Go through the records line by line from the top and repeat each one exactly, ending with the line that contains "A model of the".

··········

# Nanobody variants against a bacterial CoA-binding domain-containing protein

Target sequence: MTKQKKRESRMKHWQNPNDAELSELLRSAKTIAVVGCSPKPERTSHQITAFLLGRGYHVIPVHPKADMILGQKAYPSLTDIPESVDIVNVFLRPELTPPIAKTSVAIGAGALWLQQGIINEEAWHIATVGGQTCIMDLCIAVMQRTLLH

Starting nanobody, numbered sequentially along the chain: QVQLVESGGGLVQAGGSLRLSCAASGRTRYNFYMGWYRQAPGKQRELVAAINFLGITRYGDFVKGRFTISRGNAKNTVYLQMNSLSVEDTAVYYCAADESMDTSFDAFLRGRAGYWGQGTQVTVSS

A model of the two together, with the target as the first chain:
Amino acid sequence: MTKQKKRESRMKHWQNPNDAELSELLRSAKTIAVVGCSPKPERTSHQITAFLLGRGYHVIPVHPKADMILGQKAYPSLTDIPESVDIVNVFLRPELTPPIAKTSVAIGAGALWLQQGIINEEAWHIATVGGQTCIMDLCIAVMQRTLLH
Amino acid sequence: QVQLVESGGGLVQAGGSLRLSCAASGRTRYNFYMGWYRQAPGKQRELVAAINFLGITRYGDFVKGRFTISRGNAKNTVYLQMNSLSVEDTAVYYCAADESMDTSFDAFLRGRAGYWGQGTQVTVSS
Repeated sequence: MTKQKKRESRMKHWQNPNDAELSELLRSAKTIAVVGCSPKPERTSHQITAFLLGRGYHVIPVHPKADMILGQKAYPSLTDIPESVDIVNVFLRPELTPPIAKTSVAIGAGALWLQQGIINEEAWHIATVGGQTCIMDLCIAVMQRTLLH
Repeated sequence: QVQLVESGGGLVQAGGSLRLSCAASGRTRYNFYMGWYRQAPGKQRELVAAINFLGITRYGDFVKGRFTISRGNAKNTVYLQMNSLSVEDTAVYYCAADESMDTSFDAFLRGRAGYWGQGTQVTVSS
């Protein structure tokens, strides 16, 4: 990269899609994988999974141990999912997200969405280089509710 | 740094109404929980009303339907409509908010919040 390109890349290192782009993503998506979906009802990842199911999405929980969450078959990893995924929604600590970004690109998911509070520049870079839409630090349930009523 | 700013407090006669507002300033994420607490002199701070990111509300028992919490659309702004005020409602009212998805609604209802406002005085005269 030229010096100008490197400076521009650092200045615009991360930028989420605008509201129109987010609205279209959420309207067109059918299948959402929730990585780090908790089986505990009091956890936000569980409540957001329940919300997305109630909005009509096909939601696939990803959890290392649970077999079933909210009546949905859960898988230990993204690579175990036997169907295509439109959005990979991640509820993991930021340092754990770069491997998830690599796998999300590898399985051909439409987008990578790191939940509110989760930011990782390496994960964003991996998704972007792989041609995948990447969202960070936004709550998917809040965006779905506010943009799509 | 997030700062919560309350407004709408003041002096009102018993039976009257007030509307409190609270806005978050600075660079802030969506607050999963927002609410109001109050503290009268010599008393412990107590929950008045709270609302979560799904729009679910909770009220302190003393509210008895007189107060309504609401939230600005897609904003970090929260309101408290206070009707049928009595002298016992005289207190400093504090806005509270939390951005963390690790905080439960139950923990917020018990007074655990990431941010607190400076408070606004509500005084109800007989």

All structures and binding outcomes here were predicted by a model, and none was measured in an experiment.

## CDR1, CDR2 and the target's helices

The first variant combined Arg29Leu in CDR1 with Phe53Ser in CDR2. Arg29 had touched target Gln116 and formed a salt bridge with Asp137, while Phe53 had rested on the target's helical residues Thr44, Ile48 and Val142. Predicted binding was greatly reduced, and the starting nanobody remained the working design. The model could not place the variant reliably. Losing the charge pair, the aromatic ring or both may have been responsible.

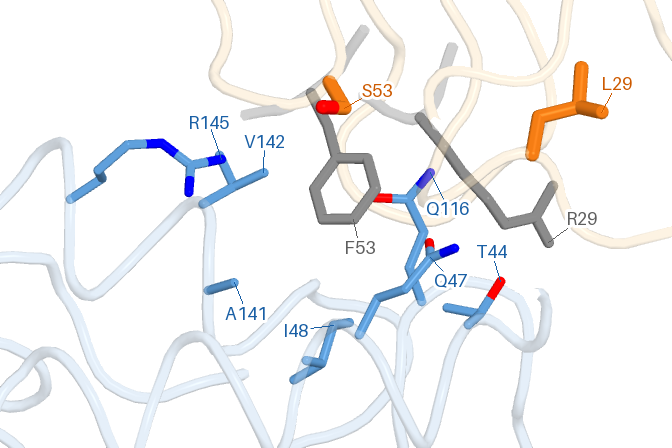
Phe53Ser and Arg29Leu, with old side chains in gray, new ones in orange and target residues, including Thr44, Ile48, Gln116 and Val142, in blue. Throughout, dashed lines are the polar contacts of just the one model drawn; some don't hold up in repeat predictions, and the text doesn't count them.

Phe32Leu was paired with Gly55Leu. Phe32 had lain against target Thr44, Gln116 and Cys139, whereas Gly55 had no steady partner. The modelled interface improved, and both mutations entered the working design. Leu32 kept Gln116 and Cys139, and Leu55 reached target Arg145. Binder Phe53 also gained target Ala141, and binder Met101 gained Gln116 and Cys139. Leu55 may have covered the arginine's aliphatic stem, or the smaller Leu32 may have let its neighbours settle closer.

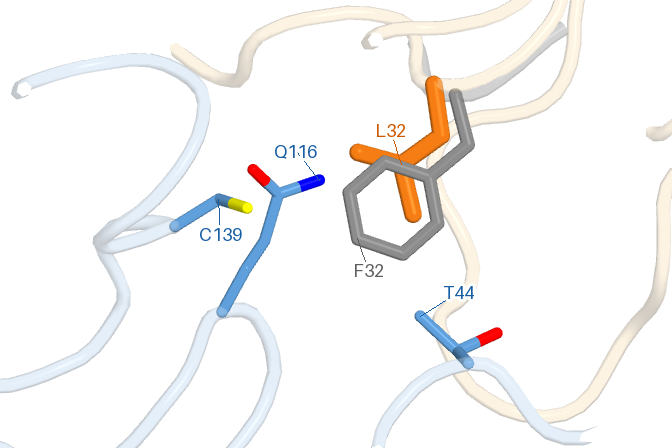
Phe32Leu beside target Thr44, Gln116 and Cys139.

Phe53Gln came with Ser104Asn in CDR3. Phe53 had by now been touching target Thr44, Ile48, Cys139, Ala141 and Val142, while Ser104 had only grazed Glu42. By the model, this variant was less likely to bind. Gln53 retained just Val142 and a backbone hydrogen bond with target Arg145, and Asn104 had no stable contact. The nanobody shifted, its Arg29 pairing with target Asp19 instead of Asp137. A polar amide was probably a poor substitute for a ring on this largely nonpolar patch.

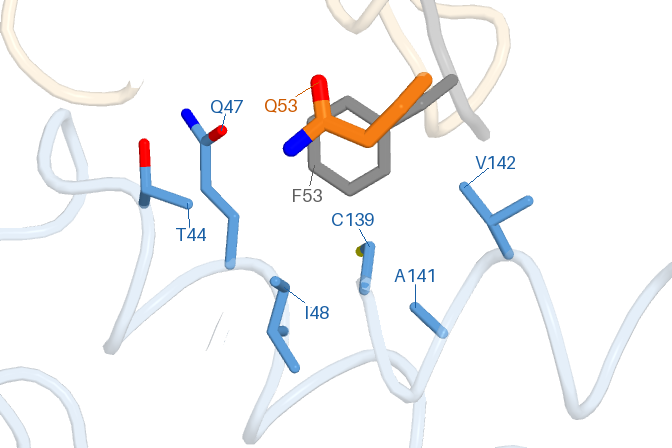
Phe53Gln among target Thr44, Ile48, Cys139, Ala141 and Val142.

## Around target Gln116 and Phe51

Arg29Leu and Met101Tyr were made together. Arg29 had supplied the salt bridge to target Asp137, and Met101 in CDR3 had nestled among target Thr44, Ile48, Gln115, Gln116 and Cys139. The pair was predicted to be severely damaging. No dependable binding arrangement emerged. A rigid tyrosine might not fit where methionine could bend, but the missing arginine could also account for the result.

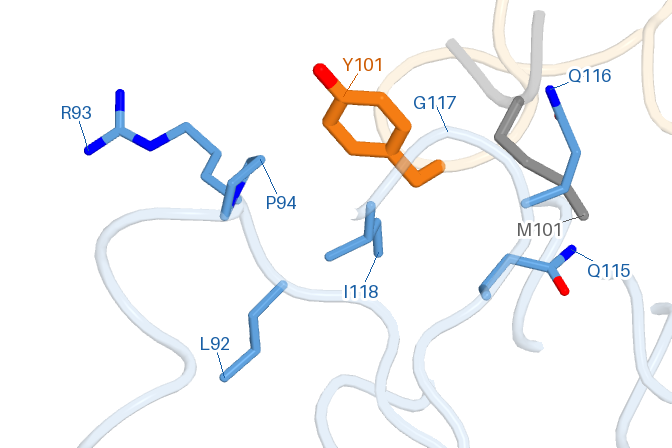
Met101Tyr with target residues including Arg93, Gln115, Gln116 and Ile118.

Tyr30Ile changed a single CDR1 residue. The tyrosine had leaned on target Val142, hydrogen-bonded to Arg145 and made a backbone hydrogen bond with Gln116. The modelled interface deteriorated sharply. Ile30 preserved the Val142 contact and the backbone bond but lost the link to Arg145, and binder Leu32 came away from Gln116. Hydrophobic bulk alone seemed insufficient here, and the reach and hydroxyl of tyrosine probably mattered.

··········

* **TASK RESULT**
# Nanobody variants against a bacterial CoA-binding domain-containing protein

Target sequence: MTKQKKRESRMKHWQNPNDAELSELLRSAKTIAVVGCSPKPERTSHQITAFLLGRGYHVIPVHPKADMILGQKAYPSLTDIPESVDIVNVFLRPELTPPIAKTSVAIGAGALWLQQGIINEEAWHIATVGGQTCIMDLCIAVMQRTLLH

Starting nanobody, numbered sequentially along the chain: QVQLVESGGGLVQAGGSLRLSCAASGRTRYNFYMGWYRQAPGKQRELVAAINFLGITRYGDFVKGRFTISRGNAKNTVYLQMNSLSVEDTAVYYCAADESMDTSFDAFLRGRAGYWGQGTQVTVSS

A model of the two together, with the target as the first chain:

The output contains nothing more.